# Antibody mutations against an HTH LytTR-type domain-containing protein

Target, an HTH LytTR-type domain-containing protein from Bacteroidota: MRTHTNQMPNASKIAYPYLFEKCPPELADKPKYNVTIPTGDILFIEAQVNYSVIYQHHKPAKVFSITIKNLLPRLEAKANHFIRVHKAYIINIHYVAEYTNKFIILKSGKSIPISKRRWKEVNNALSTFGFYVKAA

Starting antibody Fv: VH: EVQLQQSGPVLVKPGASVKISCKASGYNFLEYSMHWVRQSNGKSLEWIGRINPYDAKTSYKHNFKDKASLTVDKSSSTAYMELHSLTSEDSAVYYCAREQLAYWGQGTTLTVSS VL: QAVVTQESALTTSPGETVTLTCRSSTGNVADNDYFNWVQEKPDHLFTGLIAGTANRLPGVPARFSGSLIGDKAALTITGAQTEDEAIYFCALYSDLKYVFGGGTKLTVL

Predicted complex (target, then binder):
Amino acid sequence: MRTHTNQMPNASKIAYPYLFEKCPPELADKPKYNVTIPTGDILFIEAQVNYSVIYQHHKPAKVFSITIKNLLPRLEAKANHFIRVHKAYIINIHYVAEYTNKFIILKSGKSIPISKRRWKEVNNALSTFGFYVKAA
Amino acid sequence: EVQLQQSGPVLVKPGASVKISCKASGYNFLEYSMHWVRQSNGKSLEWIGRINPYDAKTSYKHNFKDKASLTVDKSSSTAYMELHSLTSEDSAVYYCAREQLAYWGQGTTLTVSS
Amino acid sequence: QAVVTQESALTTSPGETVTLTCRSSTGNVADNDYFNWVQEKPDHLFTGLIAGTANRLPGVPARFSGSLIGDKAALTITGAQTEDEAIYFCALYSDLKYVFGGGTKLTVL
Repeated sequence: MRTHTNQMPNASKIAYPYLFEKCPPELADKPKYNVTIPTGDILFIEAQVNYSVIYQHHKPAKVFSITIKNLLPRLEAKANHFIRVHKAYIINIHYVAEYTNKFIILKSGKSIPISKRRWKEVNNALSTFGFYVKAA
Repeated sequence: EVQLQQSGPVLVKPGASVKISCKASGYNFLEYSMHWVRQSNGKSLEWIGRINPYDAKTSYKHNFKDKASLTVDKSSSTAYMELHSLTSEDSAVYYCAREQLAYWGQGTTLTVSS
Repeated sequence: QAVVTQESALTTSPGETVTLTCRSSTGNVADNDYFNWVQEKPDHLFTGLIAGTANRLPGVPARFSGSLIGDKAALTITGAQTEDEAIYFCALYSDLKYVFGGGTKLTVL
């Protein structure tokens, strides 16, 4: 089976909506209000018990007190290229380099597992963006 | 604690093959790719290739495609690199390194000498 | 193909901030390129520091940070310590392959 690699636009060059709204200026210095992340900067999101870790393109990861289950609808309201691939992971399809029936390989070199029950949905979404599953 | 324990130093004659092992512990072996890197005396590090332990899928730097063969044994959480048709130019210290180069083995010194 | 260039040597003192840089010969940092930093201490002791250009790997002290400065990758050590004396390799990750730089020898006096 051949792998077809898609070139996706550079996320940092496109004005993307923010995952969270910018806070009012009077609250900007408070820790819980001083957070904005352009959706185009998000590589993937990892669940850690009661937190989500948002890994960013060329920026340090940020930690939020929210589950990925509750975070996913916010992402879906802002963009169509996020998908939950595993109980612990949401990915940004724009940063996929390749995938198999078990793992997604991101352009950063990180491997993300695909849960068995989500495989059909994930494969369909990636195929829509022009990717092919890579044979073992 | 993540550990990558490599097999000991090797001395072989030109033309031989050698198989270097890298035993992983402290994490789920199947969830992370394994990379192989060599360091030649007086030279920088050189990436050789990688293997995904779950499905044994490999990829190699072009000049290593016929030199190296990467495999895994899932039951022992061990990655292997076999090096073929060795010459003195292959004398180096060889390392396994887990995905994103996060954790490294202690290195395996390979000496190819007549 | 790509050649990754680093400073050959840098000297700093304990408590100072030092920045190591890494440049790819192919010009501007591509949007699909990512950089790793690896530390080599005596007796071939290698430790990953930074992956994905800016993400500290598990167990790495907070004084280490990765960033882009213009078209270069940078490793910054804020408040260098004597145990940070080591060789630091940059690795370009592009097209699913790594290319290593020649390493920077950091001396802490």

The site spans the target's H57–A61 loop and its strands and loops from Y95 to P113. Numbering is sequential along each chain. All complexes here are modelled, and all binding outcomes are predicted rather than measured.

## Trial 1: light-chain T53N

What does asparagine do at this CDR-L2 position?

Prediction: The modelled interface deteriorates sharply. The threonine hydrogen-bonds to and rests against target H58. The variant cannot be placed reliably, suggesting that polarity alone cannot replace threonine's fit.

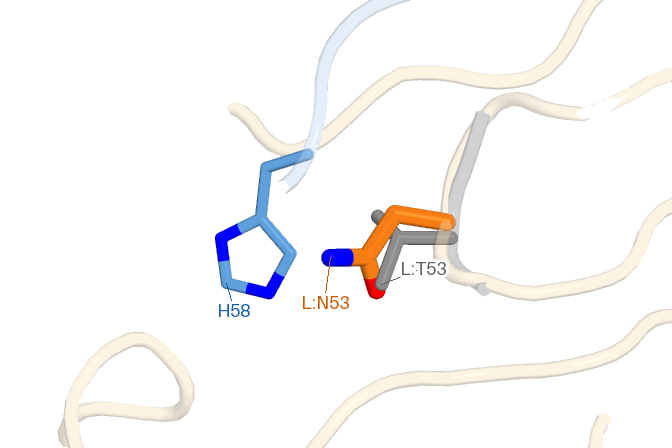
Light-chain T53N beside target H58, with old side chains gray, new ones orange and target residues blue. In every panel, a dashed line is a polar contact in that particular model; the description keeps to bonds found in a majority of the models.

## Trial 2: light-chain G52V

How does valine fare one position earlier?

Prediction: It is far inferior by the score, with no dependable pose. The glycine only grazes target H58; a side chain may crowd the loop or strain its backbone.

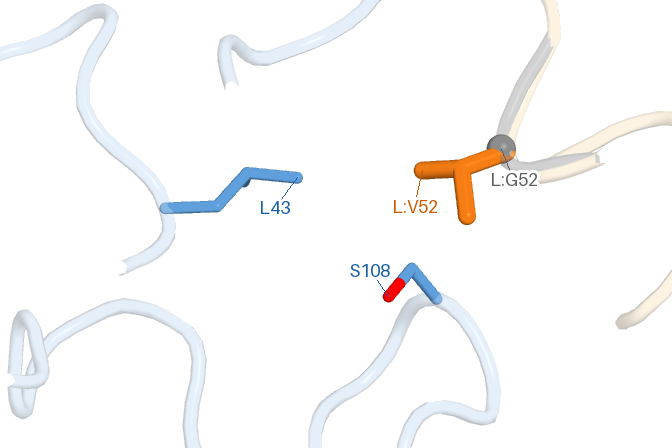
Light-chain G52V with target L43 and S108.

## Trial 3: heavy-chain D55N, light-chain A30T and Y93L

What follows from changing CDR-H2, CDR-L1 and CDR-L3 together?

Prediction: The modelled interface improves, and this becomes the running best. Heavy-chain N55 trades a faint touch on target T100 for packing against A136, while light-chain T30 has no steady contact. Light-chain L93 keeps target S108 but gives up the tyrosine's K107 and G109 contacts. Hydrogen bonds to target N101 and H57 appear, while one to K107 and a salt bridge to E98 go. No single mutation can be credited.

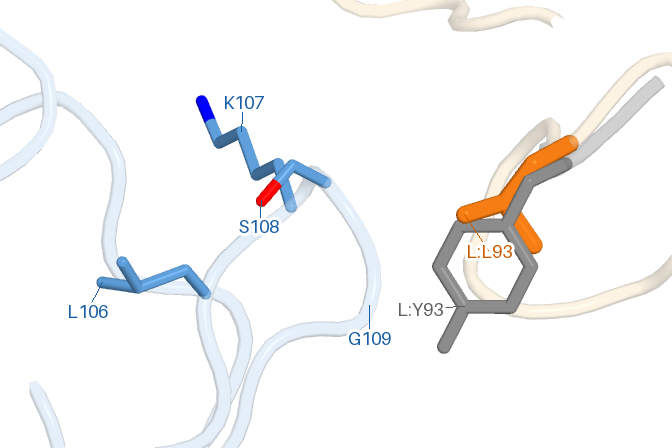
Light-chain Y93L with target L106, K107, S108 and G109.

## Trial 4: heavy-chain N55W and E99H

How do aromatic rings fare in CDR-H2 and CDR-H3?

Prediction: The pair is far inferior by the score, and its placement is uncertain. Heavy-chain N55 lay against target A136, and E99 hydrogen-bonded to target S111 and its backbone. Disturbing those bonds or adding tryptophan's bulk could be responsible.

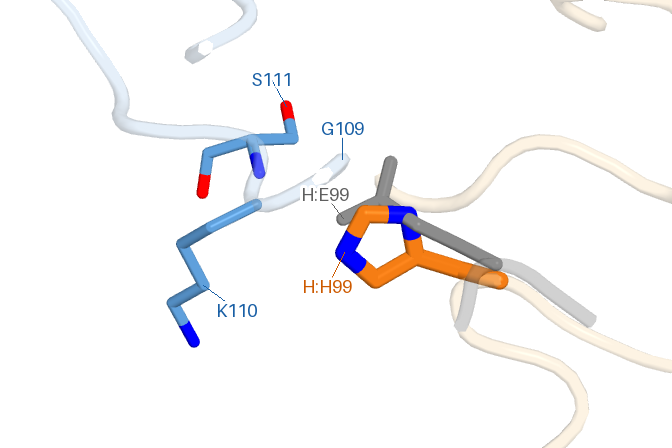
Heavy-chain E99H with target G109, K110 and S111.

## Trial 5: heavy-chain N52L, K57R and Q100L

## Your task
Report every line of the entries that carries the word "Trial".

## Response box
## Trial 1: light-chain T53N
## Trial 2: light-chain G52V
## Trial 3: heavy-chain D55N, light-chain A30T and Y93L
## Trial 4: heavy-chain N55W and E99H
## Trial 5: heavy-chain N52L, K57R and Q100L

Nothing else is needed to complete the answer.